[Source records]
______

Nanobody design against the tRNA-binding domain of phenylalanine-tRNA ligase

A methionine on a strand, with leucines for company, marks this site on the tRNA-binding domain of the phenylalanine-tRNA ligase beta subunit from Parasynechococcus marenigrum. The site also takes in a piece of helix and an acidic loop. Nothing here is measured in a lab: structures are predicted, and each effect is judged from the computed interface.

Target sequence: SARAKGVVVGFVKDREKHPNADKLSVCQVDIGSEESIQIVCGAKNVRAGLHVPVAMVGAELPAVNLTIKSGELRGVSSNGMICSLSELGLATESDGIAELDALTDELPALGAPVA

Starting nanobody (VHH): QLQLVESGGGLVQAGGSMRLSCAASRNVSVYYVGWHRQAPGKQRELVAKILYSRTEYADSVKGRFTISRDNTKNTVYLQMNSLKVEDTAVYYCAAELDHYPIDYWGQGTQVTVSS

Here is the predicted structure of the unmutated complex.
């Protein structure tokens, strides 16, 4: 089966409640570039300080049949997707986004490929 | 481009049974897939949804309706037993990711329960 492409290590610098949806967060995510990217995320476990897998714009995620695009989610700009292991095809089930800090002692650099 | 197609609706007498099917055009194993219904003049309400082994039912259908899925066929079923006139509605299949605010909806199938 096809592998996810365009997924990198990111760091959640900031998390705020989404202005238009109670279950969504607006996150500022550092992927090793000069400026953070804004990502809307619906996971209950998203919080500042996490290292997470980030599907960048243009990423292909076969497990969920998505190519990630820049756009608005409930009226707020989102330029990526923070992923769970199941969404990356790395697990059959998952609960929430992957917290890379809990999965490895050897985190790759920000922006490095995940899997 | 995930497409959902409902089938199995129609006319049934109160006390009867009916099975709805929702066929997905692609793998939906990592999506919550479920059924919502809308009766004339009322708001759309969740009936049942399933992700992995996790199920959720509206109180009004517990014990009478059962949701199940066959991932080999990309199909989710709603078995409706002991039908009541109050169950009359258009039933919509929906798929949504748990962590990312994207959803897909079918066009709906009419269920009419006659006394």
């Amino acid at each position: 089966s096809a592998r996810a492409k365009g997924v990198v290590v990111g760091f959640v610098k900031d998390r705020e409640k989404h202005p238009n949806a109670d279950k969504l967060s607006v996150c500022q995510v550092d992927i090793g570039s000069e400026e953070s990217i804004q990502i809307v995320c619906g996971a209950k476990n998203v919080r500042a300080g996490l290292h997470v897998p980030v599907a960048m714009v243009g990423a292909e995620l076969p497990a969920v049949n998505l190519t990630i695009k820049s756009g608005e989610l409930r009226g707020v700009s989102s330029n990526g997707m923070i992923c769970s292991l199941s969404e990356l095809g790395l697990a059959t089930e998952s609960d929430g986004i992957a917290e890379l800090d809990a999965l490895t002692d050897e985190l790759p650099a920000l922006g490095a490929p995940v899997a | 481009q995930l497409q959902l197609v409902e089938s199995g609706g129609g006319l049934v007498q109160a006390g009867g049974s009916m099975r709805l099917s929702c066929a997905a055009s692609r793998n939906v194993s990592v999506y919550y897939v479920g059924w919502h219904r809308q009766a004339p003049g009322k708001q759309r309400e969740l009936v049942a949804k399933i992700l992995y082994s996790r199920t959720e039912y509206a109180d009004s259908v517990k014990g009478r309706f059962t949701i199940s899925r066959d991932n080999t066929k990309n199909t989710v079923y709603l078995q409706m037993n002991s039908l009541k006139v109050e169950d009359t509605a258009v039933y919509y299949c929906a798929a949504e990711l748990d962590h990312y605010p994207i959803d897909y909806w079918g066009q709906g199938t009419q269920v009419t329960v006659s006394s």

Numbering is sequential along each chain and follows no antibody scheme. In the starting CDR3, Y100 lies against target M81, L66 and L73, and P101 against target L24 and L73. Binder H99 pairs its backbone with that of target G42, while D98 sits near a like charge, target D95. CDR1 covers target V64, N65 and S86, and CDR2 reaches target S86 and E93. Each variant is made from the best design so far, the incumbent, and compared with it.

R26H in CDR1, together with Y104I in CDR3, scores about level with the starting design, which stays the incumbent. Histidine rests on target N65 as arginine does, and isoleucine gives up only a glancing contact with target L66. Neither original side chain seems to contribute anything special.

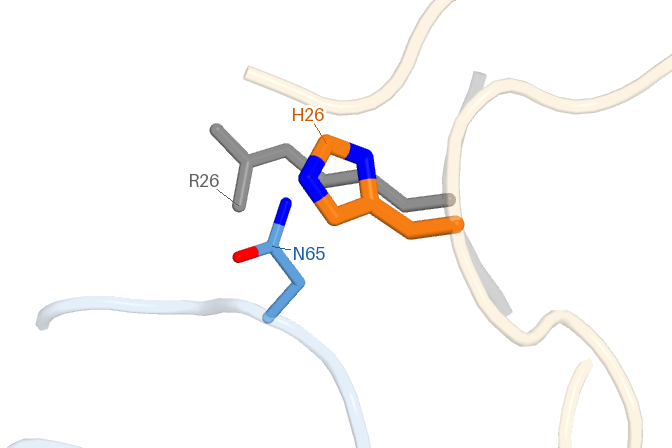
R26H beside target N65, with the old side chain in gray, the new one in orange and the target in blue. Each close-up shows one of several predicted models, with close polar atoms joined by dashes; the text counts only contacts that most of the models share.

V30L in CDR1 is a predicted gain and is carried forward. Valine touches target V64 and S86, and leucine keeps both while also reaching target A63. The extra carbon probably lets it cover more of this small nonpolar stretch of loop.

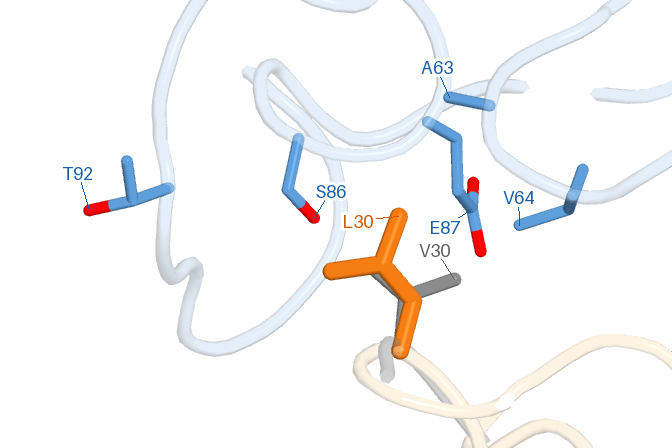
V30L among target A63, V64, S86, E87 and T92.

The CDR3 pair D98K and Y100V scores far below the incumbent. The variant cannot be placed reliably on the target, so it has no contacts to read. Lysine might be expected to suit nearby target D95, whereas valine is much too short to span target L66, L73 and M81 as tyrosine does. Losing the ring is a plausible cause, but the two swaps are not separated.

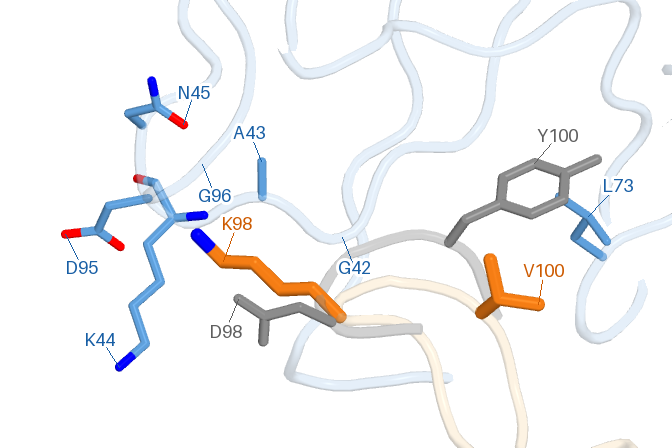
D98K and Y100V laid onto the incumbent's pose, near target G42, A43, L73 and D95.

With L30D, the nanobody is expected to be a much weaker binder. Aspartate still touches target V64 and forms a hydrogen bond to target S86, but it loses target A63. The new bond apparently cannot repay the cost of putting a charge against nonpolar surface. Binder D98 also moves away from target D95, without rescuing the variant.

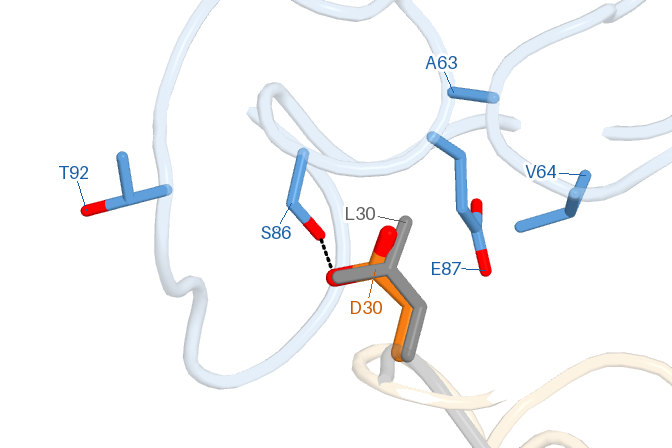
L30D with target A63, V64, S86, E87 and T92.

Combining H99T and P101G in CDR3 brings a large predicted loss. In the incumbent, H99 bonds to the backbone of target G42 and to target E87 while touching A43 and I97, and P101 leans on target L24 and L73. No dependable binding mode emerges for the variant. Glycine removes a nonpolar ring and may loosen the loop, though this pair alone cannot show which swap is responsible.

______

■ WHAT YOU WILL DO
Above are the records; copy exactly the lines from the one with "V30L in CDR1" through the one with "L30D with target A63, V64, S86, E87 and T92.", including both, and nothing more. Leave out pictures.

■ ANSWER SPACE
V30L in CDR1 is a predicted gain and is carried forward. Valine touches target V64 and S86, and leucine keeps both while also reaching target A63. The extra carbon probably lets it cover more of this small nonpolar stretch of loop.

V30L among target A63, V64, S86, E87 and T92.

The CDR3 pair D98K and Y100V scores far below the incumbent. The variant cannot be placed reliably on the target, so it has no contacts to read. Lysine might be expected to suit nearby target D95, whereas valine is much too short to span target L66, L73 and M81 as tyrosine does. Losing the ring is a plausible cause, but the two swaps are not separated.

D98K and Y100V laid onto the incumbent's pose, near target G42, A43, L73 and D95.

With L30D, the nanobody is expected to be a much weaker binder. Aspartate still touches target V64 and forms a hydrogen bond to target S86, but it loses target A63. The new bond apparently cannot repay the cost of putting a charge against nonpolar surface. Binder D98 also moves away from target D95, without rescuing the variant.

L30D with target A63, V64, S86, E87 and T92.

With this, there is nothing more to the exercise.